- _Required work_: Transcribe the records word for word, beginning with the first line and ending with the line that contains "The site on"; include nothing else.

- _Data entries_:
⁂

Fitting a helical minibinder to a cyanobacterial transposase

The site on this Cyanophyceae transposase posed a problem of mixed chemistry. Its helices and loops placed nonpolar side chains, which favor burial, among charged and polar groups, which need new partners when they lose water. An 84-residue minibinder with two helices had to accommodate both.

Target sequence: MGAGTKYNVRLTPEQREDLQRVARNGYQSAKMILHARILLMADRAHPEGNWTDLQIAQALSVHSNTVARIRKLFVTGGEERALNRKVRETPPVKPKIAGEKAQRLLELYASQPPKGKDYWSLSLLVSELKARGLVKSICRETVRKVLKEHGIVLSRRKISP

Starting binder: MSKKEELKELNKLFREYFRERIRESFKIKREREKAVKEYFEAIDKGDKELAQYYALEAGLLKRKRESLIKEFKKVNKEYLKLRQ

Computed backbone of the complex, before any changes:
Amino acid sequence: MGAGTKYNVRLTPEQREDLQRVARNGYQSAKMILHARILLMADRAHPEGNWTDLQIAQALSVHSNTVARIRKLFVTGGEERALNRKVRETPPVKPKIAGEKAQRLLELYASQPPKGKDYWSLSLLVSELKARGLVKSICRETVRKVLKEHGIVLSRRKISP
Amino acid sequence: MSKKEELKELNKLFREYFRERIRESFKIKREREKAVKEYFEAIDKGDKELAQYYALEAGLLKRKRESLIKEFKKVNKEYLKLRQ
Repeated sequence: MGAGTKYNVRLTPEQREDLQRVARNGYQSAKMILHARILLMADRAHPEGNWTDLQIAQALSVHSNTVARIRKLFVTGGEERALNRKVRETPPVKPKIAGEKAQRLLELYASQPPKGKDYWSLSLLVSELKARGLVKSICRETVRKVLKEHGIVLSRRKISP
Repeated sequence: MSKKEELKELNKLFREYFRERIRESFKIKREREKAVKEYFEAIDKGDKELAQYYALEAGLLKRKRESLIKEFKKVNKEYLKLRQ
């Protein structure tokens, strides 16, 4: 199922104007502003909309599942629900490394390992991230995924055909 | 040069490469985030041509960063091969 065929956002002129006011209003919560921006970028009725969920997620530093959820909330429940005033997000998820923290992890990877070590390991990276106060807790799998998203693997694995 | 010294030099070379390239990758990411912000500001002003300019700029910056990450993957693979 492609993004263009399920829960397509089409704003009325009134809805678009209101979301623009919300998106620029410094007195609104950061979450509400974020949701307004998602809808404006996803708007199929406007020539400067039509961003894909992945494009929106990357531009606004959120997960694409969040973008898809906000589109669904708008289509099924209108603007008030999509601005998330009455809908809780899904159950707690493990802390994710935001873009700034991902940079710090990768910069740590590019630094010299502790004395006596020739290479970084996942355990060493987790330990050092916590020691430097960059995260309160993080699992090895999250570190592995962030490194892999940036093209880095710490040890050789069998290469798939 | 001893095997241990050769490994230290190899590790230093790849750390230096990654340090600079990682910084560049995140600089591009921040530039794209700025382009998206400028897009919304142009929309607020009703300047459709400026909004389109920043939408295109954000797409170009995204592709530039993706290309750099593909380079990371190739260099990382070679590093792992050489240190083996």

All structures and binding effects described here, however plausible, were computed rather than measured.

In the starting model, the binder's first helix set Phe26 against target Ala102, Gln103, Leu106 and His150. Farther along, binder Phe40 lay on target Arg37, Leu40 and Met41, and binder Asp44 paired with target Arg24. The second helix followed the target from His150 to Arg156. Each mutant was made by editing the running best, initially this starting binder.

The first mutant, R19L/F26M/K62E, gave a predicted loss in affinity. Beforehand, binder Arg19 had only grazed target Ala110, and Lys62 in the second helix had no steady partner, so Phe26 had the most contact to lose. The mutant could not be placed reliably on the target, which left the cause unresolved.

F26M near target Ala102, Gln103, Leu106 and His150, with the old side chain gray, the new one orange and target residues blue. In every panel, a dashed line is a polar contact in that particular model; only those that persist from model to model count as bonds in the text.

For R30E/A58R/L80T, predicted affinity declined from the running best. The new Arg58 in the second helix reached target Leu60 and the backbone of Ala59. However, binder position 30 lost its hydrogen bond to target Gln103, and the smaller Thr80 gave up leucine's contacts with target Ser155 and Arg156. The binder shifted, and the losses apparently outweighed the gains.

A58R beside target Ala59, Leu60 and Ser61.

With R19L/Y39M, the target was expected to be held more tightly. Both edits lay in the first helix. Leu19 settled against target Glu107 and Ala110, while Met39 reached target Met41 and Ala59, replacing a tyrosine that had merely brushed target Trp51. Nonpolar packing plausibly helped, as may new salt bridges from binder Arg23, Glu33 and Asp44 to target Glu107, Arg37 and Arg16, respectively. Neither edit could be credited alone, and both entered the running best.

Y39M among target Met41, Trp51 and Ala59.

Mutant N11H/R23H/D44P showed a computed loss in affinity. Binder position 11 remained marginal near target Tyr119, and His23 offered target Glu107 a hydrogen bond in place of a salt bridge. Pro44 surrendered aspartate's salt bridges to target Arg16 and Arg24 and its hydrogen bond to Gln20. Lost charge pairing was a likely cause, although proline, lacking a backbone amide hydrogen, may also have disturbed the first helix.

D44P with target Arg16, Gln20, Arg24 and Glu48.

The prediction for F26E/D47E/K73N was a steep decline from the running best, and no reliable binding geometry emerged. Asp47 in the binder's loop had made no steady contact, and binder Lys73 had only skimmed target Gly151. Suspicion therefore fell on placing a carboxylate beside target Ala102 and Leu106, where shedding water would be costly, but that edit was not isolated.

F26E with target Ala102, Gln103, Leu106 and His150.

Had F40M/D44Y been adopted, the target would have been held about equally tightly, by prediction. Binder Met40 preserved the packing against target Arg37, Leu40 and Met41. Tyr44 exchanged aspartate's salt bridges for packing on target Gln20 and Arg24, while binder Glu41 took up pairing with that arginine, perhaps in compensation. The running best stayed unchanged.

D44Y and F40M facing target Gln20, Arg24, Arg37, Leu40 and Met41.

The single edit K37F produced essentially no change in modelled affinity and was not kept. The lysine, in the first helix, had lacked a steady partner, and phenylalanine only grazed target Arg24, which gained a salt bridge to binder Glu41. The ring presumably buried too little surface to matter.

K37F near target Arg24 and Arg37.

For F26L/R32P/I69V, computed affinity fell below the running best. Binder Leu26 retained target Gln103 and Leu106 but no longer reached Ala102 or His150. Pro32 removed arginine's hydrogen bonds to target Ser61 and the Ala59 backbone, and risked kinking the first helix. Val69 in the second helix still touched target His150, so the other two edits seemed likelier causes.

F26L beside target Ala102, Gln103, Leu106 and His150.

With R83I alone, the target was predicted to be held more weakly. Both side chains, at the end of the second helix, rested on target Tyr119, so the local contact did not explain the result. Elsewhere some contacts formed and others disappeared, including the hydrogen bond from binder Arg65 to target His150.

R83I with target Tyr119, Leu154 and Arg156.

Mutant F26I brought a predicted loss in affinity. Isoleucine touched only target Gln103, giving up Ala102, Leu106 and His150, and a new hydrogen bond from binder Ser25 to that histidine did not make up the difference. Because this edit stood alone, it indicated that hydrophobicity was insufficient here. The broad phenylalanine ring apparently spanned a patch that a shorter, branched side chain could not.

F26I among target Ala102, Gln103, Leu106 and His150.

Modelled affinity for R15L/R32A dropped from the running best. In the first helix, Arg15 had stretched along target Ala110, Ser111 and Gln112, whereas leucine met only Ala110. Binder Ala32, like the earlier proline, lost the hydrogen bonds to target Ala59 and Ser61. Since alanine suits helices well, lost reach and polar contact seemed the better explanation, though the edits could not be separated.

⁂

- _Exercise solution_:
Fitting a helical minibinder to a cyanobacterial transposase

The site on this Cyanophyceae transposase posed a problem of mixed chemistry. Its helices and loops placed nonpolar side chains, which favor burial, among charged and polar groups, which need new partners when they lose water. An 84-residue minibinder with two helices had to accommodate both.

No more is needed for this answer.